Cordilleran Section - 109th Annual Meeting (20-22 May 2013)

Paper No. 7
Presentation Time: 10:40 AM

QUATERNARY TEPHROCHRONOLOGY AND STRATIGRAPHIC CORRELATION IN THE SACRAMENTO-SAN JOAQUIN DELTA, NORTHERN CALIFORNIA


WAN, Elmira1, MAIER, Katherine2, GATTI, Emma2, OLSON, Holly3, PONTI, Daniel J.2, TINSLEY, John C.2 and PAGENKOPP, Mark4, (1)U.S. Geological Survey, Geology, Minerals, Energy, and Geophysics Science Center, 345 Middlefield Road, MS-975, Menlo Park, CA 94025, (2)U.S. Geological Survey, Earthquake Science Center, 345 Middlefield Road, MS-977, Menlo Park, CA 94025, (3)U.S. Geological Survey, Geology, Minerals, Energy, and Geophysics Science Center, 345 Middlefield Road, MS-975, Menlo Park, CA 94025-3591, (4)California Department of Water Resources, 3500 Industrial Blvd, West Sacramento, CA 95691, kmaier@usgs.gov

The Sacramento-San Joaquin Delta is the hub of a major water transport infrastructure that supplies a large part of California. Such infrastructures are vulnerable to levee failure and liquefaction hazards associated with the subsurface Delta stratigraphy. However, stratigraphy of Quaternary Delta deposits is partially constrained, especially for pre-Holocene strata. Three tephra have been identified thus far in 26 boreholes in the northern Delta and underpin chronostratigraphic correlations and paleoenvironmental interpretations. The U.S. Geological Survey Tephrochronology Project Laboratory analyzed three samples obtained from California Department of Water Resources (CDWR) boreholes near Hood and Walnut Grove, California. The major element compositions of the glass shards cluster tightly for the samples, indicating that these layers are composed of tephra from discrete volcanic eruptions.
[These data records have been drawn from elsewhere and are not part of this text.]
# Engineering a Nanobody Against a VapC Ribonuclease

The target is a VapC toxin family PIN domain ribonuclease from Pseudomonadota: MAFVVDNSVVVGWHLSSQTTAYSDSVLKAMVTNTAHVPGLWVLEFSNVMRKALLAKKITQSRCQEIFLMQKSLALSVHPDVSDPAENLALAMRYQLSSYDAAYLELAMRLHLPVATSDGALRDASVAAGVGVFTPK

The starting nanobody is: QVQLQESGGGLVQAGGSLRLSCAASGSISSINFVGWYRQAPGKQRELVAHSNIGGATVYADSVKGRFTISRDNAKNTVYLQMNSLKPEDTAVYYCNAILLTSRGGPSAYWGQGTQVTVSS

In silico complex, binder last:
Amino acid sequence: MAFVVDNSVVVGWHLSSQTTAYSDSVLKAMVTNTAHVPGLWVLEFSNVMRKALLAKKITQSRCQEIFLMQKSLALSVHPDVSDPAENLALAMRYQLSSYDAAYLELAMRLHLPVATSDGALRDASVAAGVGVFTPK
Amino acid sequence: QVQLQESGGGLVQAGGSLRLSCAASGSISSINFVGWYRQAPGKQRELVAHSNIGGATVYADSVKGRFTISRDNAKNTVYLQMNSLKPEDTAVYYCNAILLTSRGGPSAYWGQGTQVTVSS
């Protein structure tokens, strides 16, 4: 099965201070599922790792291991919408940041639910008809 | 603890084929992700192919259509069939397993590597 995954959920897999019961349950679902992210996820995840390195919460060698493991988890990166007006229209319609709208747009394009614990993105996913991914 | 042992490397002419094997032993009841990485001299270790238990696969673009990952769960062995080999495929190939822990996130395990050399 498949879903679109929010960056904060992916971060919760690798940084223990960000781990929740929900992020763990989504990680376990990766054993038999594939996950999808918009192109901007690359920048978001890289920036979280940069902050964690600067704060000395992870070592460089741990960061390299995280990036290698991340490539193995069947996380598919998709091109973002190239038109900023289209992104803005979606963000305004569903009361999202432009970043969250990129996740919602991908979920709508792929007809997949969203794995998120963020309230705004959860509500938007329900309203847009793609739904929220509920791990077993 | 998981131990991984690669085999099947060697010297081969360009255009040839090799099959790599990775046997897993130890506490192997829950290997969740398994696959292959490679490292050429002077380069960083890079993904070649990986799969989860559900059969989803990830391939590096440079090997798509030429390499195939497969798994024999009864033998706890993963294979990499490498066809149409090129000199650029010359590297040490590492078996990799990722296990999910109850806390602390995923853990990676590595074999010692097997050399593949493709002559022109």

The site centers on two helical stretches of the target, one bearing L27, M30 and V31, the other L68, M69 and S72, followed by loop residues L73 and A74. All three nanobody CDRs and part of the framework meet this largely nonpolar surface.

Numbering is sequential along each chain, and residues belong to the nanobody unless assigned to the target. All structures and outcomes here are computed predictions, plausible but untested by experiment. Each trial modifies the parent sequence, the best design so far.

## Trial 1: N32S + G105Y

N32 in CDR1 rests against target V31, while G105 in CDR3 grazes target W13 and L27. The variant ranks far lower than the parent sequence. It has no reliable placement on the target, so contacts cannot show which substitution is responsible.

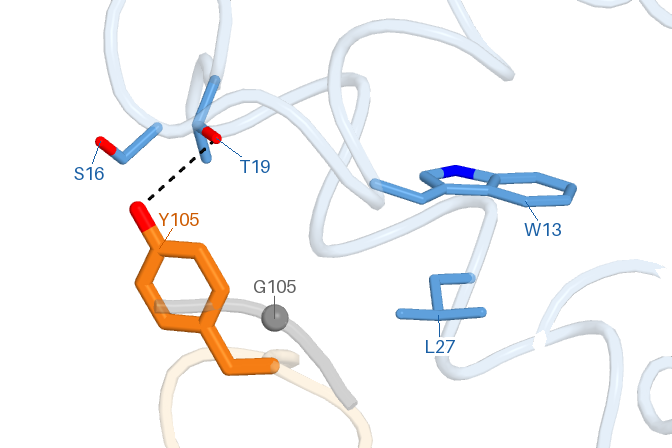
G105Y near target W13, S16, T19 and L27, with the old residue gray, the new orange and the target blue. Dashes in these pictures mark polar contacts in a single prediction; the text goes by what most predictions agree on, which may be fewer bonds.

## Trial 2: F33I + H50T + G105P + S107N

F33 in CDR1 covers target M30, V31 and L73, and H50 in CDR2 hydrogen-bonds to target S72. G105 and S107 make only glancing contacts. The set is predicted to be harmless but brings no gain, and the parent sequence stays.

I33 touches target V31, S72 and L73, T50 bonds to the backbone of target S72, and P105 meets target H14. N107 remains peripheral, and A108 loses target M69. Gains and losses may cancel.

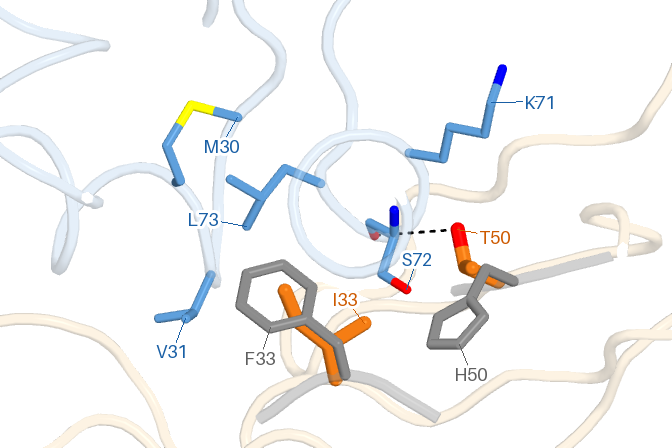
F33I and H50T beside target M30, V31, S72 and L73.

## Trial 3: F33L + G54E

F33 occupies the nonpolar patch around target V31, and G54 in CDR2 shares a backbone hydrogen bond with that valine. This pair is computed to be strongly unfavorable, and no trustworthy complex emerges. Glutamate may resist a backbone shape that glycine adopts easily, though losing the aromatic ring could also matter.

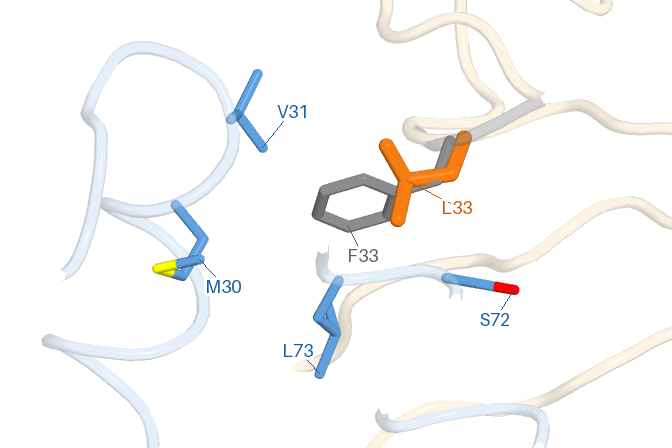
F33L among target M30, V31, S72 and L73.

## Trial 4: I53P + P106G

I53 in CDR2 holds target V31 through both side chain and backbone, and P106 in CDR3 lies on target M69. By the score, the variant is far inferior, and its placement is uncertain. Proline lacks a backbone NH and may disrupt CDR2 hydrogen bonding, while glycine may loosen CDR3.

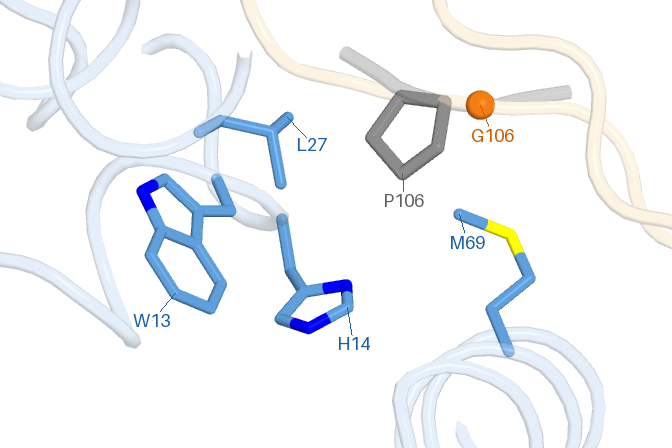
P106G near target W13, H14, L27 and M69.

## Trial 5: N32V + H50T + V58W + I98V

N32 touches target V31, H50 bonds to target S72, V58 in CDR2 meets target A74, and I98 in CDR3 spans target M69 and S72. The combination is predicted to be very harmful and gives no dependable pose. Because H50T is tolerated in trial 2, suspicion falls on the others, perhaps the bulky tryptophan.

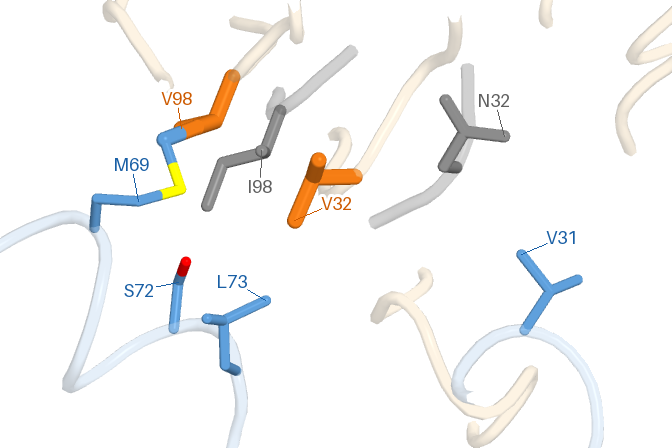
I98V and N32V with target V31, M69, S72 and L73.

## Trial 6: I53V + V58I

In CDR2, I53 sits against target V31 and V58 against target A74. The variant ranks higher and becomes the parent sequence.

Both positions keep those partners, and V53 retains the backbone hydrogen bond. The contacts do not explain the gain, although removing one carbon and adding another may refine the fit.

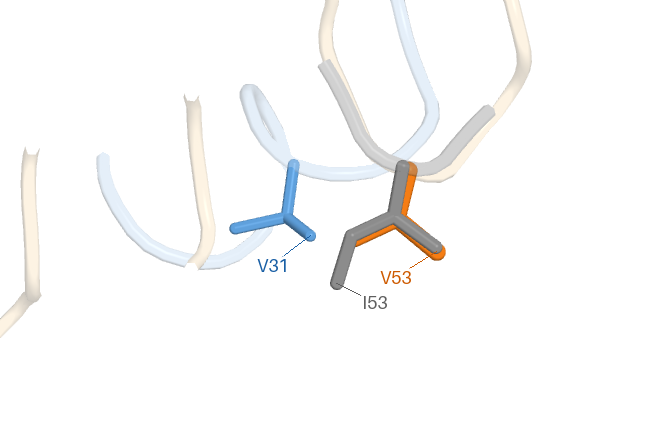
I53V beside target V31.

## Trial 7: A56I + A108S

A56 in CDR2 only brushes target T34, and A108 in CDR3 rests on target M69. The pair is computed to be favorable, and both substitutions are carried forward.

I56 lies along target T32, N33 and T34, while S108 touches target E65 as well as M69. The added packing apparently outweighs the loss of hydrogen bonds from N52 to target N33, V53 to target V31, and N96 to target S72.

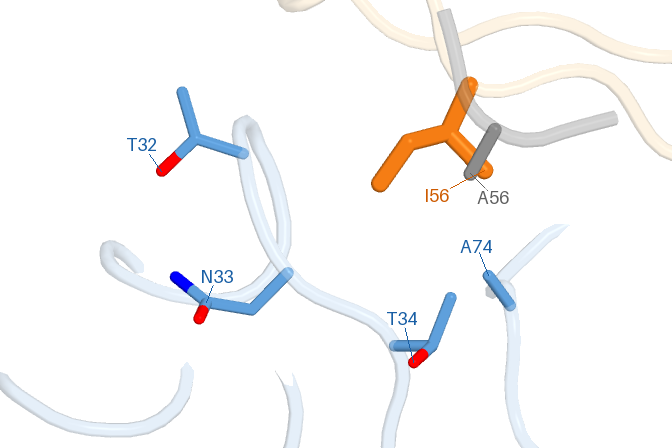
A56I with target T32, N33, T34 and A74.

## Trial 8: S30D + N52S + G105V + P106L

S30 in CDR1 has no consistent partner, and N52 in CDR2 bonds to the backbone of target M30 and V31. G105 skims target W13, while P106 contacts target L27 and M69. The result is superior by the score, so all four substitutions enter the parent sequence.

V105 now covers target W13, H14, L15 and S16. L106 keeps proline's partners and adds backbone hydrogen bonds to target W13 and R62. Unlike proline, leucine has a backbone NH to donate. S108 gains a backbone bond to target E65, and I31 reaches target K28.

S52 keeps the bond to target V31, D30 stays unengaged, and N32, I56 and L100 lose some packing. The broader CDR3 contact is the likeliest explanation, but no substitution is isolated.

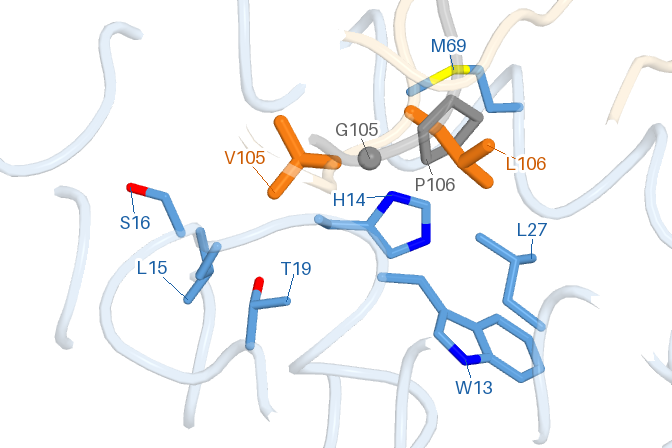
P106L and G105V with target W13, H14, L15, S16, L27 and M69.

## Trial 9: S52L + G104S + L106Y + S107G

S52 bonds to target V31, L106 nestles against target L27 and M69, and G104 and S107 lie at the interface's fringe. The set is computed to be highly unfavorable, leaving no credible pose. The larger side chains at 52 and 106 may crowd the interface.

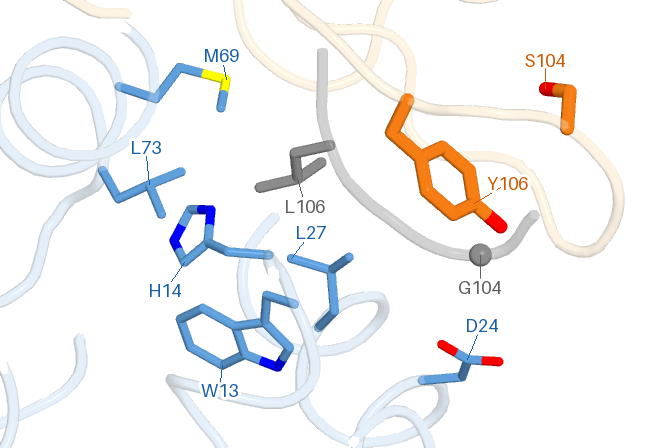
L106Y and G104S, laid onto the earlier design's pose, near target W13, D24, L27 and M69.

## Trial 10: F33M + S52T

We correlate these samples to dated Cascades eruptions based on glass chemistry. The Rockland ash, which erupted from the southern Cascades near Lassen Peak ca. 0.575 Ma, was identified at depths between 132.25 and 143.5 feet from a borehole near Hood. Unanalyzed tephra have also been observed at similar depths from 11 boreholes drilled nearby. The Loleta ash, which erupted from the central Cascades, Oregon ca. 0.40-0.37 Ma (probably near the Three Sisters), was encountered at depths between 174.1 and 174.8 feet in a borehole along the Sacramento River southwest of Walnut Grove. A third unnamed tephra recovered at a depth of 197.3 feet from a borehole near the Mokelumne River northeast of Walnut Grove correlates geochemically with a volcanic ash layer from the Ferndale area, California, that is stratigraphically younger than the Rio Dell ash (1.45 Ma) and older than the ca. 0.78 Ma Brunhes/Matuyama paleomagnetic boundary. These ages and subsurface depths suggest that sedimentation rates are not consistent, and deposits may thicken in some areas. We use these ages to interpret stratigraphy and map chronostratigraphic surfaces in three dimensions. Tephra units in cores retained by CDWR provide evidence for environments of deposition and mechanisms of transport. This chronologic framework could provide additional insight into distribution of subsurface deposits in the Delta.